# About this exercise:
From the first line of the data through the line containing "This helical site", return each line exactly.

# Data under study:
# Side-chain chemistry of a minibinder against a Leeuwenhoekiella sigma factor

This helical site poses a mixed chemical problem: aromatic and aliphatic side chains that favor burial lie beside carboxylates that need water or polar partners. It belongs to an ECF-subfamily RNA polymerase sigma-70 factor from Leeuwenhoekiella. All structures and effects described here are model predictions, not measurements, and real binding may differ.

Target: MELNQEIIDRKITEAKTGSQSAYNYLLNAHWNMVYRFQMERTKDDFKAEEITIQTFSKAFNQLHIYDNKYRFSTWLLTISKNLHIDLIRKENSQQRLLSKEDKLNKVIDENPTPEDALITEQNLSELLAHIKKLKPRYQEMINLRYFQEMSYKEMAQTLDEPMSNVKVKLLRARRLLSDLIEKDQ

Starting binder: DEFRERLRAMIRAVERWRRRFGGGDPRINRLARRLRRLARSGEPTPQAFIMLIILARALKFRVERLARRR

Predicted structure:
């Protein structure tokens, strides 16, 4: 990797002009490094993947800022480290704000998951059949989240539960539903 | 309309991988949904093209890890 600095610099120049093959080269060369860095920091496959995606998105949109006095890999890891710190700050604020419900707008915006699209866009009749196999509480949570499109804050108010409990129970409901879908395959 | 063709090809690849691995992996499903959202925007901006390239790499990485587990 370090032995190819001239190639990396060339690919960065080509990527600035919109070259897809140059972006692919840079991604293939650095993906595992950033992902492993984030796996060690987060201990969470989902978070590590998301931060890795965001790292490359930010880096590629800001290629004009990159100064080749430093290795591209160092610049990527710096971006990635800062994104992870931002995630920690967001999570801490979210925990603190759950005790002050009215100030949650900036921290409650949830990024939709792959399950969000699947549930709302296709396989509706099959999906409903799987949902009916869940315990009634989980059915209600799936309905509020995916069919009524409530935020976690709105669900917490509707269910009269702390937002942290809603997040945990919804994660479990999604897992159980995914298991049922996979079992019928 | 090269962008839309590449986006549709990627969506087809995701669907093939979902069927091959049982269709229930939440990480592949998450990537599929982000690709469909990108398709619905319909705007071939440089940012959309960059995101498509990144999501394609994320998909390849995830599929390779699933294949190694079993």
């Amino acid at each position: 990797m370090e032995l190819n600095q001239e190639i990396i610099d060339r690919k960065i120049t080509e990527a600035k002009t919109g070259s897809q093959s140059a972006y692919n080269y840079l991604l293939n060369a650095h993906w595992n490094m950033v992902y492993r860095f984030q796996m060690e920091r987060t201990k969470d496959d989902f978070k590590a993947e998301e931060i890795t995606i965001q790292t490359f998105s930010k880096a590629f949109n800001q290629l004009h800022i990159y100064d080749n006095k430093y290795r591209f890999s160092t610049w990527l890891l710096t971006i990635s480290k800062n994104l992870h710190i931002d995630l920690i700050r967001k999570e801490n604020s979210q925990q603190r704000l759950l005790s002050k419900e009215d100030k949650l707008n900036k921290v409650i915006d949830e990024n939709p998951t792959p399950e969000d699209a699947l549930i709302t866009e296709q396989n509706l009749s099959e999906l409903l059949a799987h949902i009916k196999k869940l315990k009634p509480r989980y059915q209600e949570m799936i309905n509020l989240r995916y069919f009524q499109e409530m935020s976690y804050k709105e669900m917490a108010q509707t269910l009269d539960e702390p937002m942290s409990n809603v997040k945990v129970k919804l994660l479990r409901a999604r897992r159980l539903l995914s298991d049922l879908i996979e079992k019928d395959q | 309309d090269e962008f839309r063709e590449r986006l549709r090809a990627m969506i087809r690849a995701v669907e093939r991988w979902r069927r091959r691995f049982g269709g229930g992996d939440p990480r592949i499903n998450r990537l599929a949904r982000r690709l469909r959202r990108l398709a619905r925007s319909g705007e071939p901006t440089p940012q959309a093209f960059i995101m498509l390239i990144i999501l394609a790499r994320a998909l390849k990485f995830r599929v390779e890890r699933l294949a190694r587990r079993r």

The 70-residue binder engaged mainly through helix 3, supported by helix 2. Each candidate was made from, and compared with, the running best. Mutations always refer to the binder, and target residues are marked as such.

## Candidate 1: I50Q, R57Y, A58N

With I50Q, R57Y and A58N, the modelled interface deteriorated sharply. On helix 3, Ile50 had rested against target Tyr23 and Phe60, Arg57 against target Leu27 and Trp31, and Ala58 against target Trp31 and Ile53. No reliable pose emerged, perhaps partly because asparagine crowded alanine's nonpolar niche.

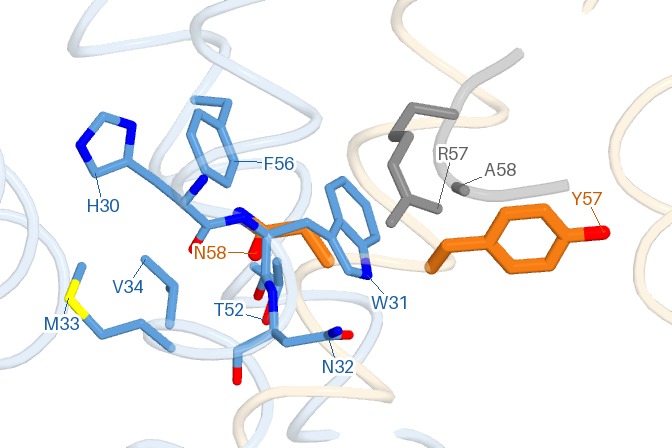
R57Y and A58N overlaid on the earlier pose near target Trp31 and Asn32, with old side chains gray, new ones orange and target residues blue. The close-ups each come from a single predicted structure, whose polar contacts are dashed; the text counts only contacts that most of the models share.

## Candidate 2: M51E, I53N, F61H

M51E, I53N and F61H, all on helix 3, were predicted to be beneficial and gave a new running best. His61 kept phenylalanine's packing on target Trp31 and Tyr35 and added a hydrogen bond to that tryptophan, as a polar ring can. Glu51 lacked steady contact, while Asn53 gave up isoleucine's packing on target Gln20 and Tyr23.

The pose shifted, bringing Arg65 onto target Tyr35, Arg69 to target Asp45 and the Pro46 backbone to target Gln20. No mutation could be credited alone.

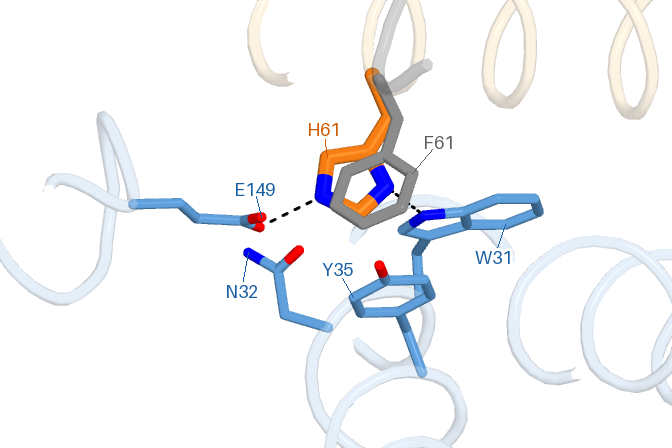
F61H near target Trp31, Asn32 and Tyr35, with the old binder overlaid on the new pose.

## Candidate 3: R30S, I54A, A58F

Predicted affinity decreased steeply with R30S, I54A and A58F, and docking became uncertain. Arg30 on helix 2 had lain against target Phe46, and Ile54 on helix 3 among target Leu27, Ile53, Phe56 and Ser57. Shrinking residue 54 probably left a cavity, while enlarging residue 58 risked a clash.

# Task output:
# Side-chain chemistry of a minibinder against a Leeuwenhoekiella sigma factor

This helical site poses a mixed chemical problem: aromatic and aliphatic side chains that favor burial lie beside carboxylates that need water or polar partners. It belongs to an ECF-subfamily RNA polymerase sigma-70 factor from Leeuwenhoekiella. All structures and effects described here are model predictions, not measurements, and real binding may differ.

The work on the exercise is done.